- Your instructions: Below you will find a set of lines. Repeat them all exactly.

(Items from a data source)
- Opening Delimiter -

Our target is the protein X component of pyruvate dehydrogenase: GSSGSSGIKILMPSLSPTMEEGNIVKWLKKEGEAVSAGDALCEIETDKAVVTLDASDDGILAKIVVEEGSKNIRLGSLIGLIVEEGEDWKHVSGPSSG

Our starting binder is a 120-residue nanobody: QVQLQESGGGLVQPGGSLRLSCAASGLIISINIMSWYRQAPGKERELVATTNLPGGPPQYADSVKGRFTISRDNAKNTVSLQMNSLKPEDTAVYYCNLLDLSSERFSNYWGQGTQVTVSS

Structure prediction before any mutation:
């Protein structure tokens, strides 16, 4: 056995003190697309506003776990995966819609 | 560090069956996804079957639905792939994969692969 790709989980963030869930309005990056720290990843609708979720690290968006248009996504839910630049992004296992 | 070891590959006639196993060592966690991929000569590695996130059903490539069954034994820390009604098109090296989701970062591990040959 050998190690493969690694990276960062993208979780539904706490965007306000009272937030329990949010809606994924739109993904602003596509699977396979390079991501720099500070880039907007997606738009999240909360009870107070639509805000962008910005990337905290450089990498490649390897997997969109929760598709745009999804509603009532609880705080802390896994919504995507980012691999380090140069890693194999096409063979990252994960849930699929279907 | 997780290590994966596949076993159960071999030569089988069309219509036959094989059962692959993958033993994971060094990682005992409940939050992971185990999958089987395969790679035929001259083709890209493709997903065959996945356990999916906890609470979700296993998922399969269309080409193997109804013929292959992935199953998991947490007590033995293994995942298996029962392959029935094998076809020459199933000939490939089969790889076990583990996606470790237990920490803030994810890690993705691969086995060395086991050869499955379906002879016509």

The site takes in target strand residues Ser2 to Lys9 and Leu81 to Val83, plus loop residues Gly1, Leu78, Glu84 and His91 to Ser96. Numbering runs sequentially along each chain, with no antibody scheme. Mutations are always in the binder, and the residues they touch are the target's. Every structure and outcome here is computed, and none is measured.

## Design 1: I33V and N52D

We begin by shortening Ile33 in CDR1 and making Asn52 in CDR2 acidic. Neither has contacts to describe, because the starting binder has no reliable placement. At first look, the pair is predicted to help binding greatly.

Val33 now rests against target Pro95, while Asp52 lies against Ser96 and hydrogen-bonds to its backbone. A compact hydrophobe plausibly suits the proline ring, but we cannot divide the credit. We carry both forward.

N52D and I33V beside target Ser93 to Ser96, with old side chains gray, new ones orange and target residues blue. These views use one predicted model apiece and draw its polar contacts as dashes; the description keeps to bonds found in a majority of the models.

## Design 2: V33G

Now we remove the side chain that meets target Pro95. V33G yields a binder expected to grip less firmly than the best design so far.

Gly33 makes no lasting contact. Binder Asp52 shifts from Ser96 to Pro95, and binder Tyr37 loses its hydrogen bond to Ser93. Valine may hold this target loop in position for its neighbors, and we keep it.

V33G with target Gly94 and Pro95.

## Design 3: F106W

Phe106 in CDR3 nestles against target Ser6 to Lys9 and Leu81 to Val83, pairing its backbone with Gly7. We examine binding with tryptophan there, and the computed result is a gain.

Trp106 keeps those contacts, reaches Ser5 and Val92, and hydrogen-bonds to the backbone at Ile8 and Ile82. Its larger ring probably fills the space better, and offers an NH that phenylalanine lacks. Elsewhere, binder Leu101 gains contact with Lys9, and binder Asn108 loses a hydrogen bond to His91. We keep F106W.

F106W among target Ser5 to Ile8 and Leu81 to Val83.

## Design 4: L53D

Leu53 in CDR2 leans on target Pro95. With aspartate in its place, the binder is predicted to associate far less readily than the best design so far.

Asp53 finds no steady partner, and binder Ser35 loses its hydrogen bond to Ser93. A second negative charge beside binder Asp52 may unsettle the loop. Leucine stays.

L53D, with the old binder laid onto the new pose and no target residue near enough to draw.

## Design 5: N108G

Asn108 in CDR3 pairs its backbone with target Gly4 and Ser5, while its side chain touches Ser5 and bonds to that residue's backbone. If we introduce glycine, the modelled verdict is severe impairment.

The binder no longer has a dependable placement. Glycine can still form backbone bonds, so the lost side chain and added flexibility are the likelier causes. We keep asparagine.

- Closing Delimiter -

- The completed task:
Our target is the protein X component of pyruvate dehydrogenase: GSSGSSGIKILMPSLSPTMEEGNIVKWLKKEGEAVSAGDALCEIETDKAVVTLDASDDGILAKIVVEEGSKNIRLGSLIGLIVEEGEDWKHVSGPSSG

Our starting binder is a 120-residue nanobody: QVQLQESGGGLVQPGGSLRLSCAASGLIISINIMSWYRQAPGKERELVATTNLPGGPPQYADSVKGRFTISRDNAKNTVSLQMNSLKPEDTAVYYCNLLDLSSERFSNYWGQGTQVTVSS

Structure prediction before any mutation:
């Protein structure tokens, strides 16, 4: 056995003190697309506003776990995966819609 | 560090069956996804079957639905792939994969692969 790709989980963030869930309005990056720290990843609708979720690290968006248009996504839910630049992004296992 | 070891590959006639196993060592966690991929000569590695996130059903490539069954034994820390009604098109090296989701970062591990040959 050998190690493969690694990276960062993208979780539904706490965007306000009272937030329990949010809606994924739109993904602003596509699977396979390079991501720099500070880039907007997606738009999240909360009870107070639509805000962008910005990337905290450089990498490649390897997997969109929760598709745009999804509603009532609880705080802390896994919504995507980012691999380090140069890693194999096409063979990252994960849930699929279907 | 997780290590994966596949076993159960071999030569089988069309219509036959094989059962692959993958033993994971060094990682005992409940939050992971185990999958089987395969790679035929001259083709890209493709997903065959996945356990999916906890609470979700296993998922399969269309080409193997109804013929292959992935199953998991947490007590033995293994995942298996029962392959029935094998076809020459199933000939490939089969790889076990583990996606470790237990920490803030994810890690993705691969086995060395086991050869499955379906002879016509």

The site takes in target strand residues Ser2 to Lys9 and Leu81 to Val83, plus loop residues Gly1, Leu78, Glu84 and His91 to Ser96. Numbering runs sequentially along each chain, with no antibody scheme. Mutations are always in the binder, and the residues they touch are the target's. Every structure and outcome here is computed, and none is measured.

## Design 1: I33V and N52D

We begin by shortening Ile33 in CDR1 and making Asn52 in CDR2 acidic. Neither has contacts to describe, because the starting binder has no reliable placement. At first look, the pair is predicted to help binding greatly.

Val33 now rests against target Pro95, while Asp52 lies against Ser96 and hydrogen-bonds to its backbone. A compact hydrophobe plausibly suits the proline ring, but we cannot divide the credit. We carry both forward.

N52D and I33V beside target Ser93 to Ser96, with old side chains gray, new ones orange and target residues blue. These views use one predicted model apiece and draw its polar contacts as dashes; the description keeps to bonds found in a majority of the models.

## Design 2: V33G

Now we remove the side chain that meets target Pro95. V33G yields a binder expected to grip less firmly than the best design so far.

Gly33 makes no lasting contact. Binder Asp52 shifts from Ser96 to Pro95, and binder Tyr37 loses its hydrogen bond to Ser93. Valine may hold this target loop in position for its neighbors, and we keep it.

V33G with target Gly94 and Pro95.

## Design 3: F106W

Phe106 in CDR3 nestles against target Ser6 to Lys9 and Leu81 to Val83, pairing its backbone with Gly7. We examine binding with tryptophan there, and the computed result is a gain.

Trp106 keeps those contacts, reaches Ser5 and Val92, and hydrogen-bonds to the backbone at Ile8 and Ile82. Its larger ring probably fills the space better, and offers an NH that phenylalanine lacks. Elsewhere, binder Leu101 gains contact with Lys9, and binder Asn108 loses a hydrogen bond to His91. We keep F106W.

F106W among target Ser5 to Ile8 and Leu81 to Val83.

## Design 4: L53D

Leu53 in CDR2 leans on target Pro95. With aspartate in its place, the binder is predicted to associate far less readily than the best design so far.

Asp53 finds no steady partner, and binder Ser35 loses its hydrogen bond to Ser93. A second negative charge beside binder Asp52 may unsettle the loop. Leucine stays.

L53D, with the old binder laid onto the new pose and no target residue near enough to draw.

## Design 5: N108G

Asn108 in CDR3 pairs its backbone with target Gly4 and Ser5, while its side chain touches Ser5 and bonds to that residue's backbone. If we introduce glycine, the modelled verdict is severe impairment.

The binder no longer has a dependable placement. Glycine can still form backbone bonds, so the lost side chain and added flexibility are the likelier causes. We keep asparagine.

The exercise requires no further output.